**Material supplied:**
----

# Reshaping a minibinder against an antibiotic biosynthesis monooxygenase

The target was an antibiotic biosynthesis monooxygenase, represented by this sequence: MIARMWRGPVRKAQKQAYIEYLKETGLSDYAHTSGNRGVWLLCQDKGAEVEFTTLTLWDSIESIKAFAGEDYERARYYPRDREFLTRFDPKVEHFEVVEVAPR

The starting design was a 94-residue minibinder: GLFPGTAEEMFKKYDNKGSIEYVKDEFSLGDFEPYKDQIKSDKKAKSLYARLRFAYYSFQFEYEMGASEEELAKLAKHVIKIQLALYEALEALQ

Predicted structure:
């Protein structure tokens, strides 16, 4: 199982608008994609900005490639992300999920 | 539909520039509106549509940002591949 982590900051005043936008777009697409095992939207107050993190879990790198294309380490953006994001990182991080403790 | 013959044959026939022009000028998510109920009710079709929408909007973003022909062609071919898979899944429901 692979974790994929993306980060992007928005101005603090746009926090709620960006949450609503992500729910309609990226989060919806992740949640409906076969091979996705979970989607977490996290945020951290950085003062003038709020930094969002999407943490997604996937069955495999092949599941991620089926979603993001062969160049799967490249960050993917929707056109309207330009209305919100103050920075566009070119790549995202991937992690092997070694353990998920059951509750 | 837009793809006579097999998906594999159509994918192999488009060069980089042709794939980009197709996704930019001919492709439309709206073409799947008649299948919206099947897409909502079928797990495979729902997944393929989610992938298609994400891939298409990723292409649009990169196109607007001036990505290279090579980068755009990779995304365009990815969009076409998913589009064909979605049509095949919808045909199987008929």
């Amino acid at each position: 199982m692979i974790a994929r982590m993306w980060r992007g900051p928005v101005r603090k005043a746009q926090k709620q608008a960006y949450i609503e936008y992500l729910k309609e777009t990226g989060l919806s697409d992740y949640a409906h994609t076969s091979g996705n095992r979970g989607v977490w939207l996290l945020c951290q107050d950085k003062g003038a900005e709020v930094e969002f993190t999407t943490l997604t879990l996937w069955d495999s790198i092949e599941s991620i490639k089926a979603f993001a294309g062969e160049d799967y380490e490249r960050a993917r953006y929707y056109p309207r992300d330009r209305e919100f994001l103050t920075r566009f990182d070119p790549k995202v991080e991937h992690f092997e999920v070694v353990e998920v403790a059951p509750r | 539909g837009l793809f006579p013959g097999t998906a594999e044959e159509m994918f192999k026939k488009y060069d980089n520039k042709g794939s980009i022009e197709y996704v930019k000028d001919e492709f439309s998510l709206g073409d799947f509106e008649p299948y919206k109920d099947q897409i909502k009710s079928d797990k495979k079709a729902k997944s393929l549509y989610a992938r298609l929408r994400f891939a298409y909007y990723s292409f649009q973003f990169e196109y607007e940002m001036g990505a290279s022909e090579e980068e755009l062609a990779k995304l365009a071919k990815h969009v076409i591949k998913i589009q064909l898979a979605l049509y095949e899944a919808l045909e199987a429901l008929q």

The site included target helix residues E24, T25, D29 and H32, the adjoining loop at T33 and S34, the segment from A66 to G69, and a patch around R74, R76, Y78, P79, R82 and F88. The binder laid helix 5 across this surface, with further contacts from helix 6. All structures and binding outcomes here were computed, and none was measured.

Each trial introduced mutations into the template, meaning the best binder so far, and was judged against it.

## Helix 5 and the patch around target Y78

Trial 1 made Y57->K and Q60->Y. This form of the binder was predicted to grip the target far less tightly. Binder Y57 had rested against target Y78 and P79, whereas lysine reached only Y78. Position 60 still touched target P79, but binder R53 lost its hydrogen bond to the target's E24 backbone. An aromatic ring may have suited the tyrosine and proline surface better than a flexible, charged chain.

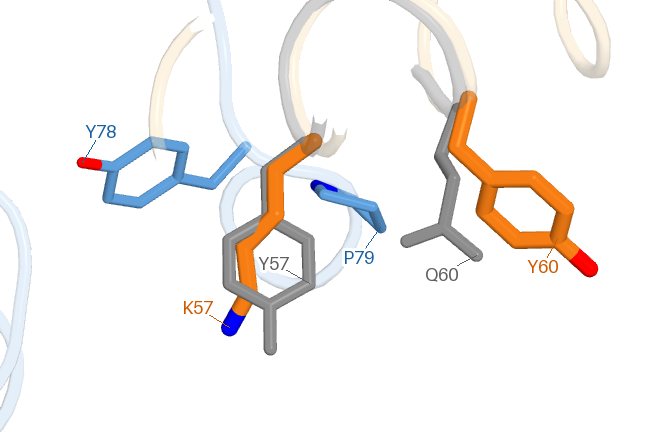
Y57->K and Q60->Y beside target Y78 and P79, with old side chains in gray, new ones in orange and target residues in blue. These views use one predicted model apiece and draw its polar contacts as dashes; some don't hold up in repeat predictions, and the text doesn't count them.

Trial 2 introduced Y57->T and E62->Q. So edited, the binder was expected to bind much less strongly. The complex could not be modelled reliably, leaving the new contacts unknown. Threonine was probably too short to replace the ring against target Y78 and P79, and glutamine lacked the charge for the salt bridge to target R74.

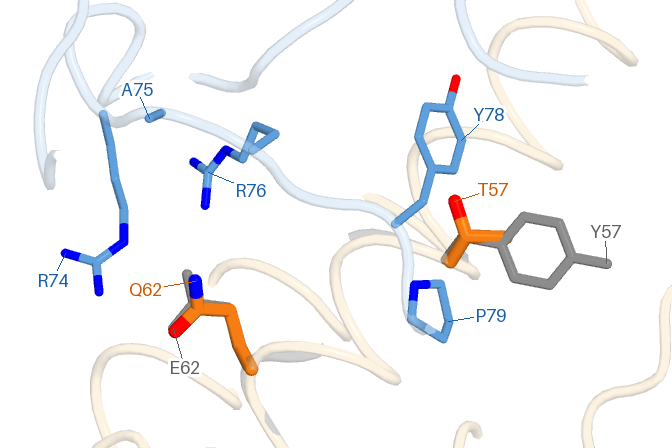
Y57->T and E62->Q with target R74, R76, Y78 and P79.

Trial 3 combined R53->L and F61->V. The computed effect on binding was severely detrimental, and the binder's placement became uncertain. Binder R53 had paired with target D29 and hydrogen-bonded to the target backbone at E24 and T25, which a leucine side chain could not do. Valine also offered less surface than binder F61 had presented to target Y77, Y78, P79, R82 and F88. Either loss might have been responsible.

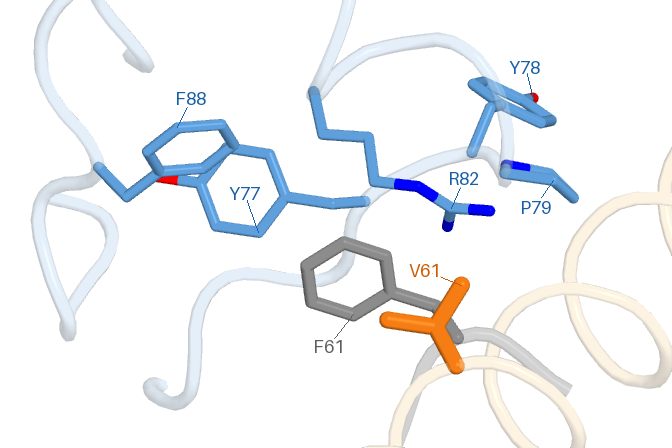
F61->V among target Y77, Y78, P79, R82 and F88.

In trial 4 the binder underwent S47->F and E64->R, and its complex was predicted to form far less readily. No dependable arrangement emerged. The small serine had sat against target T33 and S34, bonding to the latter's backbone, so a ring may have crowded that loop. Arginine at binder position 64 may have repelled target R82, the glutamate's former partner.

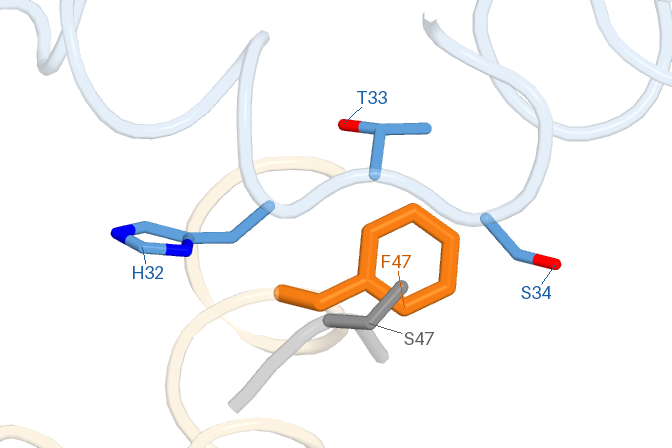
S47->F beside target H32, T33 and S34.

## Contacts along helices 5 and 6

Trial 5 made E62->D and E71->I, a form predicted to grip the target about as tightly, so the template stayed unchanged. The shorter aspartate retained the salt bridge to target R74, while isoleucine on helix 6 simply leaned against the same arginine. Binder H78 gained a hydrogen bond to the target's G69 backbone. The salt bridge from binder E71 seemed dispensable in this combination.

----

**Instructions for the task:** A verbatim copy of every record is to be produced, and pictures are to be excluded from it.

**Exercise solution:**
# Reshaping a minibinder against an antibiotic biosynthesis monooxygenase

The target was an antibiotic biosynthesis monooxygenase, represented by this sequence: MIARMWRGPVRKAQKQAYIEYLKETGLSDYAHTSGNRGVWLLCQDKGAEVEFTTLTLWDSIESIKAFAGEDYERARYYPRDREFLTRFDPKVEHFEVVEVAPR

The starting design was a 94-residue minibinder: GLFPGTAEEMFKKYDNKGSIEYVKDEFSLGDFEPYKDQIKSDKKAKSLYARLRFAYYSFQFEYEMGASEEELAKLAKHVIKIQLALYEALEALQ

Predicted structure:
């Protein structure tokens, strides 16, 4: 199982608008994609900005490639992300999920 | 539909520039509106549509940002591949 982590900051005043936008777009697409095992939207107050993190879990790198294309380490953006994001990182991080403790 | 013959044959026939022009000028998510109920009710079709929408909007973003022909062609071919898979899944429901 692979974790994929993306980060992007928005101005603090746009926090709620960006949450609503992500729910309609990226989060919806992740949640409906076969091979996705979970989607977490996290945020951290950085003062003038709020930094969002999407943490997604996937069955495999092949599941991620089926979603993001062969160049799967490249960050993917929707056109309207330009209305919100103050920075566009070119790549995202991937992690092997070694353990998920059951509750 | 837009793809006579097999998906594999159509994918192999488009060069980089042709794939980009197709996704930019001919492709439309709206073409799947008649299948919206099947897409909502079928797990495979729902997944393929989610992938298609994400891939298409990723292409649009990169196109607007001036990505290279090579980068755009990779995304365009990815969009076409998913589009064909979605049509095949919808045909199987008929």
């Amino acid at each position: 199982m692979i974790a994929r982590m993306w980060r992007g900051p928005v101005r603090k005043a746009q926090k709620q608008a960006y949450i609503e936008y992500l729910k309609e777009t990226g989060l919806s697409d992740y949640a409906h994609t076969s091979g996705n095992r979970g989607v977490w939207l996290l945020c951290q107050d950085k003062g003038a900005e709020v930094e969002f993190t999407t943490l997604t879990l996937w069955d495999s790198i092949e599941s991620i490639k089926a979603f993001a294309g062969e160049d799967y380490e490249r960050a993917r953006y929707y056109p309207r992300d330009r209305e919100f994001l103050t920075r566009f990182d070119p790549k995202v991080e991937h992690f092997e999920v070694v353990e998920v403790a059951p509750r | 539909g837009l793809f006579p013959g097999t998906a594999e044959e159509m994918f192999k026939k488009y060069d980089n520039k042709g794939s980009i022009e197709y996704v930019k000028d001919e492709f439309s998510l709206g073409d799947f509106e008649p299948y919206k109920d099947q897409i909502k009710s079928d797990k495979k079709a729902k997944s393929l549509y989610a992938r298609l929408r994400f891939a298409y909007y990723s292409f649009q973003f990169e196109y607007e940002m001036g990505a290279s022909e090579e980068e755009l062609a990779k995304l365009a071919k990815h969009v076409i591949k998913i589009q064909l898979a979605l049509y095949e899944a919808l045909e199987a429901l008929q």

The site included target helix residues E24, T25, D29 and H32, the adjoining loop at T33 and S34, the segment from A66 to G69, and a patch around R74, R76, Y78, P79, R82 and F88. The binder laid helix 5 across this surface, with further contacts from helix 6. All structures and binding outcomes here were computed, and none was measured.

Each trial introduced mutations into the template, meaning the best binder so far, and was judged against it.

## Helix 5 and the patch around target Y78

Trial 1 made Y57->K and Q60->Y. This form of the binder was predicted to grip the target far less tightly. Binder Y57 had rested against target Y78 and P79, whereas lysine reached only Y78. Position 60 still touched target P79, but binder R53 lost its hydrogen bond to the target's E24 backbone. An aromatic ring may have suited the tyrosine and proline surface better than a flexible, charged chain.

Y57->K and Q60->Y beside target Y78 and P79, with old side chains in gray, new ones in orange and target residues in blue. These views use one predicted model apiece and draw its polar contacts as dashes; some don't hold up in repeat predictions, and the text doesn't count them.

Trial 2 introduced Y57->T and E62->Q. So edited, the binder was expected to bind much less strongly. The complex could not be modelled reliably, leaving the new contacts unknown. Threonine was probably too short to replace the ring against target Y78 and P79, and glutamine lacked the charge for the salt bridge to target R74.

Y57->T and E62->Q with target R74, R76, Y78 and P79.

Trial 3 combined R53->L and F61->V. The computed effect on binding was severely detrimental, and the binder's placement became uncertain. Binder R53 had paired with target D29 and hydrogen-bonded to the target backbone at E24 and T25, which a leucine side chain could not do. Valine also offered less surface than binder F61 had presented to target Y77, Y78, P79, R82 and F88. Either loss might have been responsible.

F61->V among target Y77, Y78, P79, R82 and F88.

In trial 4 the binder underwent S47->F and E64->R, and its complex was predicted to form far less readily. No dependable arrangement emerged. The small serine had sat against target T33 and S34, bonding to the latter's backbone, so a ring may have crowded that loop. Arginine at binder position 64 may have repelled target R82, the glutamate's former partner.

S47->F beside target H32, T33 and S34.

## Contacts along helices 5 and 6

Trial 5 made E62->D and E71->I, a form predicted to grip the target about as tightly, so the template stayed unchanged. The shorter aspartate retained the salt bridge to target R74, while isoleucine on helix 6 simply leaned against the same arginine. Binder H78 gained a hydrogen bond to the target's G69 backbone. The salt bridge from binder E71 seemed dispensable in this combination.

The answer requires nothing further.